Today, the National Defence Committee received an overview on the project of extending the conscription service, which should increase the number of conscripts to 4,000 by 2026.
The Chairman of the Committee Hannes Hanso said that no less than one half of the conscripts drafted in the relevant year should complete the conscription service; however, the current level is only one third. “The best boys and girls should enter the service,” Hanso said. “Completing the conscription service must become a rule as opposed to an exception in the society, which is not yet the case today. We have made detailed plans and set goals but now we must start moving towards achieving them step by step,” said Hanso who sees a number of ways to do this. One thing he mentioned was improving the efficiency of the delivery of call papers, including means of electronic delivery. The second thing is to review the health requirements for conscripts by significantly improving the flexibility of these. “ In the future, warts and pollen allergy will no longer excuse anyone from the conscription service,” Hanso said.
The Chairman of the Committee said that the work of the medical committees definitely needs to be reviewed, as the current statistics reveal serious anomalies. He gave the example of the city of Kuressaare where only one fourth of the conscripts fulfil the health requirements at the first examination, while the same number in the city of Haapsalu is almost one half. “I think it is obvious that the residents of one region are not less healthy than in another region; we just need to inform the doctors much better than we have on national defence issues,” Hanso said.

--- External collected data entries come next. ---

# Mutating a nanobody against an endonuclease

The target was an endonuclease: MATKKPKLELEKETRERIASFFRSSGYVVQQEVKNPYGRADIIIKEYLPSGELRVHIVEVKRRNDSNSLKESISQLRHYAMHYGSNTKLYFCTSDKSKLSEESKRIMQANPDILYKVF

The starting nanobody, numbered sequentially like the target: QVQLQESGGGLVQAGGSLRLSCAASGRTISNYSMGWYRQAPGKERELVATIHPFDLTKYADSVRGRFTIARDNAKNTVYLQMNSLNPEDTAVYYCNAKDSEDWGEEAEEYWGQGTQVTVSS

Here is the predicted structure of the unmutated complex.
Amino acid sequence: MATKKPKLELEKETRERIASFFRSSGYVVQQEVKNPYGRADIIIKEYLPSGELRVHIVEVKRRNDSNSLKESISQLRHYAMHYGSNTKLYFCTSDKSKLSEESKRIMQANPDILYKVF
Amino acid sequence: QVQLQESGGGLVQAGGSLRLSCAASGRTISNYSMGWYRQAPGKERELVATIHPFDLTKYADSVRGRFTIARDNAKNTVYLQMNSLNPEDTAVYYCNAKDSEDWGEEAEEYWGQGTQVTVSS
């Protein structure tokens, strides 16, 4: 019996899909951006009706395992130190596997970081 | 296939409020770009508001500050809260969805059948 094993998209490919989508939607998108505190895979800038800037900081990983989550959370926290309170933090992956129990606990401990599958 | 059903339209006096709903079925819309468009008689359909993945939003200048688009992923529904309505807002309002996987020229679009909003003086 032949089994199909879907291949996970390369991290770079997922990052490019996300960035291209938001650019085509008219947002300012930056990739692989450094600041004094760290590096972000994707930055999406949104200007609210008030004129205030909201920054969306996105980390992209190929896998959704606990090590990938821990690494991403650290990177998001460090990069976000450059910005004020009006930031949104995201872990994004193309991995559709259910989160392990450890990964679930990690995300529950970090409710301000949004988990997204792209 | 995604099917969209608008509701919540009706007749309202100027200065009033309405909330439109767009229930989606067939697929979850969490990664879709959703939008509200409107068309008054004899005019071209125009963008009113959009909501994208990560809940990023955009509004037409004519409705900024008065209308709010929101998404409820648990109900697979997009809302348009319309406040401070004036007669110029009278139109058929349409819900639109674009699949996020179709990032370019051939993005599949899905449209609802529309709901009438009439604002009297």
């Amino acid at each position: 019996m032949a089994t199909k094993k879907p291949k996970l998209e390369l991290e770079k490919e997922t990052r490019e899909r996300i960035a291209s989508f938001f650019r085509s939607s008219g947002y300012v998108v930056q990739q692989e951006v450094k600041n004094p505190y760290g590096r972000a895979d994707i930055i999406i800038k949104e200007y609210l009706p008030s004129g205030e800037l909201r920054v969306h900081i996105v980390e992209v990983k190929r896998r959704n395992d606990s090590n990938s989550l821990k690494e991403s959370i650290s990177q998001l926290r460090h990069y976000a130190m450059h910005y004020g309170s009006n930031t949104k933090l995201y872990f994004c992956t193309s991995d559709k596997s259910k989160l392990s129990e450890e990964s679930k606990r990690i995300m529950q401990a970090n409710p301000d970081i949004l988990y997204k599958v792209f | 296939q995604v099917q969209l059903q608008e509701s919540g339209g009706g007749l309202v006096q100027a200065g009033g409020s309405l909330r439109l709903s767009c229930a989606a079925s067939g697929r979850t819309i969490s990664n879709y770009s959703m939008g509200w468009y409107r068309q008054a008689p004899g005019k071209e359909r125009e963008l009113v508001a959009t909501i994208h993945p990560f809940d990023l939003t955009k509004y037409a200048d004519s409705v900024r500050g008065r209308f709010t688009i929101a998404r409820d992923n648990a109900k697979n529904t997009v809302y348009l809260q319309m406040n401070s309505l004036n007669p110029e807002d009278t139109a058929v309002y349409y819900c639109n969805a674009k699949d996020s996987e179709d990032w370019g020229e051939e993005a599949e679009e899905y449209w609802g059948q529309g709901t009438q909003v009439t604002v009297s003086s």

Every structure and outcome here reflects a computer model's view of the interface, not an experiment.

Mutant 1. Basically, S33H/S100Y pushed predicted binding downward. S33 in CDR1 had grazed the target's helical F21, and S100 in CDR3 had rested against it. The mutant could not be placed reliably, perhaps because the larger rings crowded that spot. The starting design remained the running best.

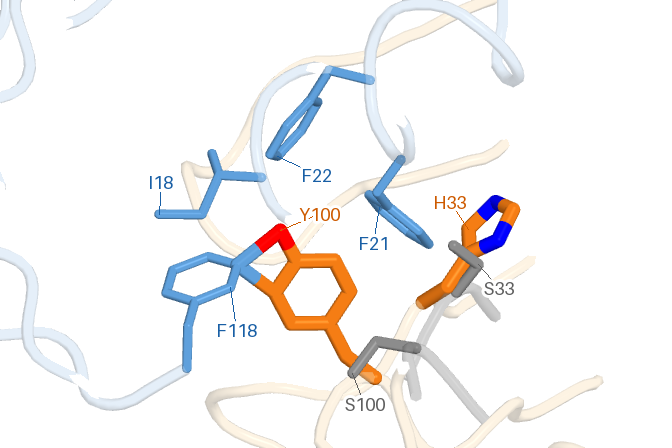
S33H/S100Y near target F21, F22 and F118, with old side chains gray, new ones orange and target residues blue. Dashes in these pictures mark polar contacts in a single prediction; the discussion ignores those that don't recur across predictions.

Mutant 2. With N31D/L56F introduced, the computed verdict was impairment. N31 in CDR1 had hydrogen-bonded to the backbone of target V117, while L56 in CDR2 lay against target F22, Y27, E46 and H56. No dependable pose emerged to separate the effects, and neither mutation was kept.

Hanso said that concluding the conscription service should count as an advantage when enrolling into a university, and on the labour market. Employers should ask at every job interview whether the candidate has concluded the conscription service or not.
The Defence Forces have the ambitious plan of enhancing the interest of young women in the conscription service. The objective is to triple the number of female conscripts next year. Hanso said that female conscription service should become a natural part of national defence, like in all the Nordic countries.
Member of the Committee Madis Milling said that the best advertisement for the conscription service are the conscripts themselves. “We can conduct as many expensive campaigns as we want, but the best advertisement to future conscripts – their brothers and sisters – are the satisfied conscripts themselves,” Milling said. He also emphasised the importance of national defence studies in general education schools.